**Description of the task**
In the records below, find every line that contains "lies" and list it.
○ ○ ○ ○ ○ ○ ○
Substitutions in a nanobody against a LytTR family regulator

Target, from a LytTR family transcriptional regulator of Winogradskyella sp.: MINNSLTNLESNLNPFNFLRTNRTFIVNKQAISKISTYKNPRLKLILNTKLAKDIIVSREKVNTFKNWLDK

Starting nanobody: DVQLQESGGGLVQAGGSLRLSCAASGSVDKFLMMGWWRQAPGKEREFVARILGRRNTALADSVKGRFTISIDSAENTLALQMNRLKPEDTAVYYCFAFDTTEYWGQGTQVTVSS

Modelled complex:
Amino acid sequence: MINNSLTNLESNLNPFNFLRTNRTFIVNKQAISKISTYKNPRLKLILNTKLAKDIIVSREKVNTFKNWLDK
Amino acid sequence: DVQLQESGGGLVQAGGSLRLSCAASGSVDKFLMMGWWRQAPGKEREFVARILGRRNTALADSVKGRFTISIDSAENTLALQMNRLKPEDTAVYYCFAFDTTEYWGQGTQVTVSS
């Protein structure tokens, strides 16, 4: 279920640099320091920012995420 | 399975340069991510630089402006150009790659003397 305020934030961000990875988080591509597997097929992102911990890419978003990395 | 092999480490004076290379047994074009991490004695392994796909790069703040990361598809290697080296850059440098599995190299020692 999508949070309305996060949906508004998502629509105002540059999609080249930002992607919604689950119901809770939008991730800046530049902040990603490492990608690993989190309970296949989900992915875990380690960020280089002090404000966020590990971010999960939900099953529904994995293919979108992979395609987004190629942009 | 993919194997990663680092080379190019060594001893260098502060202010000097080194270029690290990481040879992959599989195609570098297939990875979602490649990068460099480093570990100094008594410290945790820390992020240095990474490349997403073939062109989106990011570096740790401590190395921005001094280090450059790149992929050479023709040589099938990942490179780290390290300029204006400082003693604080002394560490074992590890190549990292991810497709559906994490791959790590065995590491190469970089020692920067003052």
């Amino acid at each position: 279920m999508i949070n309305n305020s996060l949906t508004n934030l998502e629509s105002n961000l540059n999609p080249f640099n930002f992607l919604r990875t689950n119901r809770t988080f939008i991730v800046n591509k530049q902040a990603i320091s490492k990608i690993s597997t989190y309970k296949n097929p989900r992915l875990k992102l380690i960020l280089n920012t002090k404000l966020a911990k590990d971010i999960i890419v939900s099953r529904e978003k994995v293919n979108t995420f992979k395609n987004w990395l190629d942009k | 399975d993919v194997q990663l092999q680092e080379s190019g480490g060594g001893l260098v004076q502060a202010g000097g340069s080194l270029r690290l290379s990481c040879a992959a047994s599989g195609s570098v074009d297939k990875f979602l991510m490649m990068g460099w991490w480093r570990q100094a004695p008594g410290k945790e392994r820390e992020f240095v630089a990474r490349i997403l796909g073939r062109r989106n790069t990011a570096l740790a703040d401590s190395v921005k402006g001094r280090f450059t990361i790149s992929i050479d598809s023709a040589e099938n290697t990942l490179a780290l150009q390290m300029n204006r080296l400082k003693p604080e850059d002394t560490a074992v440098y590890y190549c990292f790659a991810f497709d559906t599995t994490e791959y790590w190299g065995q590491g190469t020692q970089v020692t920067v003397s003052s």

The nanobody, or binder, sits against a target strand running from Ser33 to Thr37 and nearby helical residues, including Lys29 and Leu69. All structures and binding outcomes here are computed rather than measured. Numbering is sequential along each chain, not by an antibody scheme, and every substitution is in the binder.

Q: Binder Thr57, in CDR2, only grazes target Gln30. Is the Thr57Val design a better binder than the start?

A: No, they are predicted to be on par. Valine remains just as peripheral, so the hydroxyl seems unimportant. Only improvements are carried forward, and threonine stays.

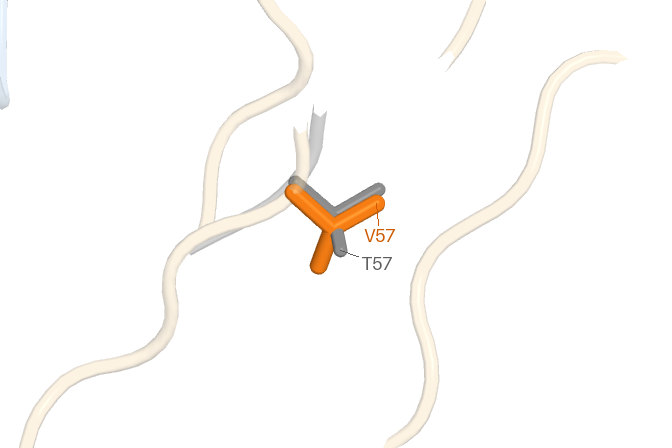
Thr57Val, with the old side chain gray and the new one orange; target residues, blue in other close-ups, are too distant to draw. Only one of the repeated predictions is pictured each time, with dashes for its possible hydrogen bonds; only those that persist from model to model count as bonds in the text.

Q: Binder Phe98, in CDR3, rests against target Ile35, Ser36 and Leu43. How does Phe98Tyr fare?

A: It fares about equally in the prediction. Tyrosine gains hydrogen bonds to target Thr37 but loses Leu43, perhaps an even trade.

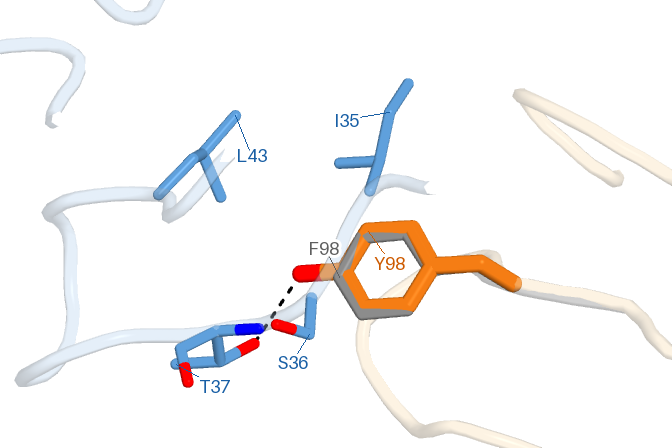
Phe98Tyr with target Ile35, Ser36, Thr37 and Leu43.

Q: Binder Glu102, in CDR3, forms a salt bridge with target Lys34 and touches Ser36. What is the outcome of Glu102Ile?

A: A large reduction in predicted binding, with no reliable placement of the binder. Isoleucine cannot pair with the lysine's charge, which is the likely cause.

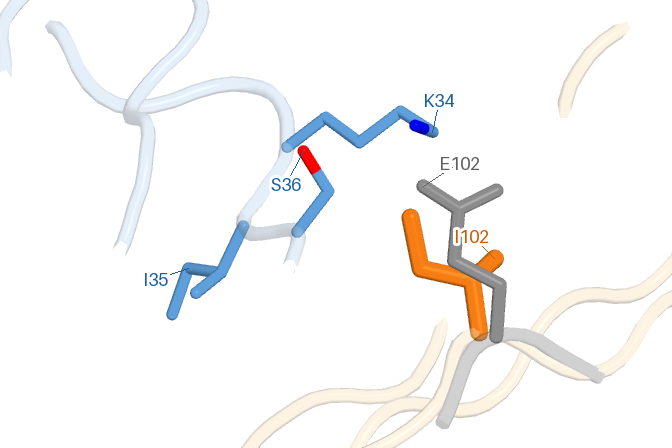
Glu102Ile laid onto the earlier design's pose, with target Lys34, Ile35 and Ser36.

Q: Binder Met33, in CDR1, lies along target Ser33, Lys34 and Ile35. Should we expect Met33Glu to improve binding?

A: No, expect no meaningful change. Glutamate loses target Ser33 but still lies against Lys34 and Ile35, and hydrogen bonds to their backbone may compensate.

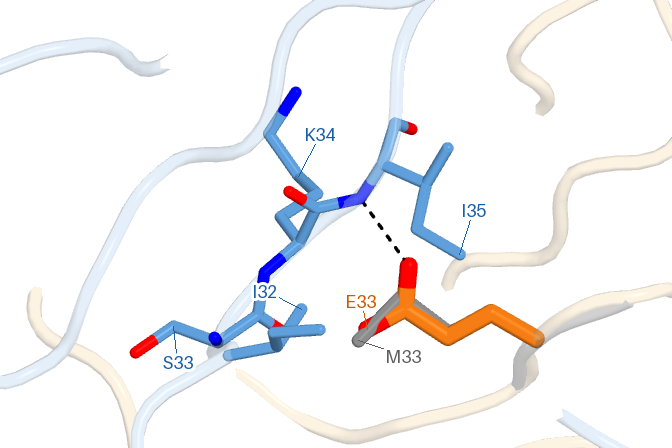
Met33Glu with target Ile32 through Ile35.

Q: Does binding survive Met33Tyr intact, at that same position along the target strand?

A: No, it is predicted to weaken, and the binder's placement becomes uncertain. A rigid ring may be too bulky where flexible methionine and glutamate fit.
○ ○ ○ ○ ○ ○ ○
**Task output**
Q: Binder Met33, in CDR1, lies along target Ser33, Lys34 and Ile35. Should we expect Met33Glu to improve binding?
A: No, expect no meaningful change. Glutamate loses target Ser33 but still lies against Lys34 and Ile35, and hydrogen bonds to their backbone may compensate.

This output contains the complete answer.